Plattdeutsch

Gevelsberger Heimatverein trifft sich zum Spießbratenessen

Wie kamder Spießbraten nach Gevelsberg? Dieser  Frage möchten die Mitglieder des Heimatvereins auf den Grund gehen. 

Wie kamder Spießbraten nach Gevelsberg? Dieser Frage möchten die Mitglieder des Heimatvereins auf den Grund gehen. 

Gevelsberg.   Der Heimatverein in Gevelsberg will die Ursprünge des Spießbratens erkunden. Dieter Krakrügge begrüßt mehr als 50 Gäste.

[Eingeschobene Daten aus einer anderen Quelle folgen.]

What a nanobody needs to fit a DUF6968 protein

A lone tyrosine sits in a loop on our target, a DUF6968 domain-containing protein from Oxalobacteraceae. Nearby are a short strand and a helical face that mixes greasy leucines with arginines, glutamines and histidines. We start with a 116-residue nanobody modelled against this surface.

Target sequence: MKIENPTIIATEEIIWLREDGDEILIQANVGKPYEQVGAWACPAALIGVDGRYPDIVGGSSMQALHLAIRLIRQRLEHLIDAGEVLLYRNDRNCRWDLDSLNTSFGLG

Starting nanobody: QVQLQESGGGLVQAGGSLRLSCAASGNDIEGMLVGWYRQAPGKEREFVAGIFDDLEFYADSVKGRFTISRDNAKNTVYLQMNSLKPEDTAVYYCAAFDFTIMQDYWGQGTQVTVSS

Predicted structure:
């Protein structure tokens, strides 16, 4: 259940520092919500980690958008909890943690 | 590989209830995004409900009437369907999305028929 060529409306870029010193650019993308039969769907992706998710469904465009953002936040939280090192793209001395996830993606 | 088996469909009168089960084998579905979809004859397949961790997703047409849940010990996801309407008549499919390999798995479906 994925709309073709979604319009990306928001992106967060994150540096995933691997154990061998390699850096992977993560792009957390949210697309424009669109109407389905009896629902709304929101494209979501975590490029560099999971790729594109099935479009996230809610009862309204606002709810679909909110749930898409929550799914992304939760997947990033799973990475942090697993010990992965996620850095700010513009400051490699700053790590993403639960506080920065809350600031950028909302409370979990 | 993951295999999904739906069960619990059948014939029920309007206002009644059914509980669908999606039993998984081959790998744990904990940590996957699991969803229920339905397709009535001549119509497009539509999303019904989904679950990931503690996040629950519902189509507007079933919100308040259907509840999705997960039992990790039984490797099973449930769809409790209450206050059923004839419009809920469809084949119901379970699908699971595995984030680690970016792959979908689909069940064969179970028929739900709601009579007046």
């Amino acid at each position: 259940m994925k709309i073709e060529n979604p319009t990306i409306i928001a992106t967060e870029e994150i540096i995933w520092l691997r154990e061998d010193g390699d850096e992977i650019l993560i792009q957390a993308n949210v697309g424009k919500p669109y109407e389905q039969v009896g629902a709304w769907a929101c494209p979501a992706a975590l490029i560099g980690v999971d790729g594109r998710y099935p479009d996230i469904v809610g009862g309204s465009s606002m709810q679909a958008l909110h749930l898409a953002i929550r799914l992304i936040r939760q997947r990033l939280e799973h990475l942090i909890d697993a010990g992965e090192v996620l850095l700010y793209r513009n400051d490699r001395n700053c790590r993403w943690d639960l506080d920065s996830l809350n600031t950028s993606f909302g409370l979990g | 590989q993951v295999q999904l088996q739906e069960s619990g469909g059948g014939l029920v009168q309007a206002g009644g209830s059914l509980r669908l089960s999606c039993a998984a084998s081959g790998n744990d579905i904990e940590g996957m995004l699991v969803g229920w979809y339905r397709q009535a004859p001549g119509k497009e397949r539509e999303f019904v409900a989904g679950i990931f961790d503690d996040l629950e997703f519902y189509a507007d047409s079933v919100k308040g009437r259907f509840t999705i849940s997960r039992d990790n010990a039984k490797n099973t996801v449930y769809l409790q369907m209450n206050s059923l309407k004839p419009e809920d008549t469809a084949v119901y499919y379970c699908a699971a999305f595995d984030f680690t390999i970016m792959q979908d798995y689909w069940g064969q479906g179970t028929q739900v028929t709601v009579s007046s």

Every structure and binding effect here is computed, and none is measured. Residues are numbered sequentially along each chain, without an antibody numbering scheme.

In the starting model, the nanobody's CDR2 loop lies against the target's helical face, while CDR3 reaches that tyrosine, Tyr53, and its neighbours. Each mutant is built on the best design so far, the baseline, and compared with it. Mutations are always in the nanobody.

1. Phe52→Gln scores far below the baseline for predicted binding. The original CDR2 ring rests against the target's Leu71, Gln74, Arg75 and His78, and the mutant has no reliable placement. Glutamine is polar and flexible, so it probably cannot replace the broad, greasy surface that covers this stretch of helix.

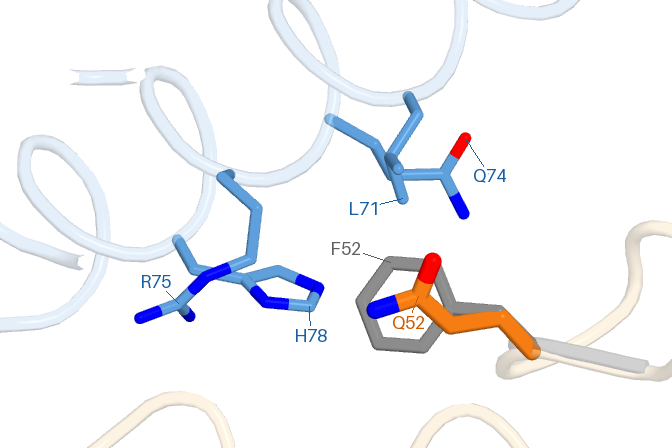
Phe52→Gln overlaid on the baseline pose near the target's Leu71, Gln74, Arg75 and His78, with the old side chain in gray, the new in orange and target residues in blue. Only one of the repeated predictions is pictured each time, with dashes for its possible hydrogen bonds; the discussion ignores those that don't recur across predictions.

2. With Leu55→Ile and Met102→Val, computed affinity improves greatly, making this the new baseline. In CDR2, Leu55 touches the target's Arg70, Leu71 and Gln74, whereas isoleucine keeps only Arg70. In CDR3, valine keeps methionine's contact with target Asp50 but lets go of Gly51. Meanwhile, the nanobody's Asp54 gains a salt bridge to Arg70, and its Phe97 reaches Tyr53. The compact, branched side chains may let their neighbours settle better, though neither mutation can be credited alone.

„Vie hätt ümmer vuoll Spaß met use Heematsprache, Geschichtkes und Dönekes werden vertellt“, so Dieter Krakrügge, Leiter des Plattdeutschen Krings und Ehrenvorsitzender des Gevelsberger Heimatvereins. Alle vier Wochen treffen sich Fraulüh und Mannslüh in der Gaststätte Hippendorf an der Lindengrabenstraße, um eine Mule op Platt te küren, aber auch Plattdeutsch lernen lässt sich hier. Interessierte sind herzlich willkommen. Das nächste Treffen findet am 28. August ab 18 Uhr statt.

Viele Neumitglieder dabei

Zuvor trafen sich die Mitglieder des Gevelsberger Heimatvereins zum traditionellen Spießbraten. Hier wurde die Gelegenheit genutzt, allen das Plattdeutsch ein wenig näher zu bringen, denn leider kann es von immer weniger Menschen gesprochen werden.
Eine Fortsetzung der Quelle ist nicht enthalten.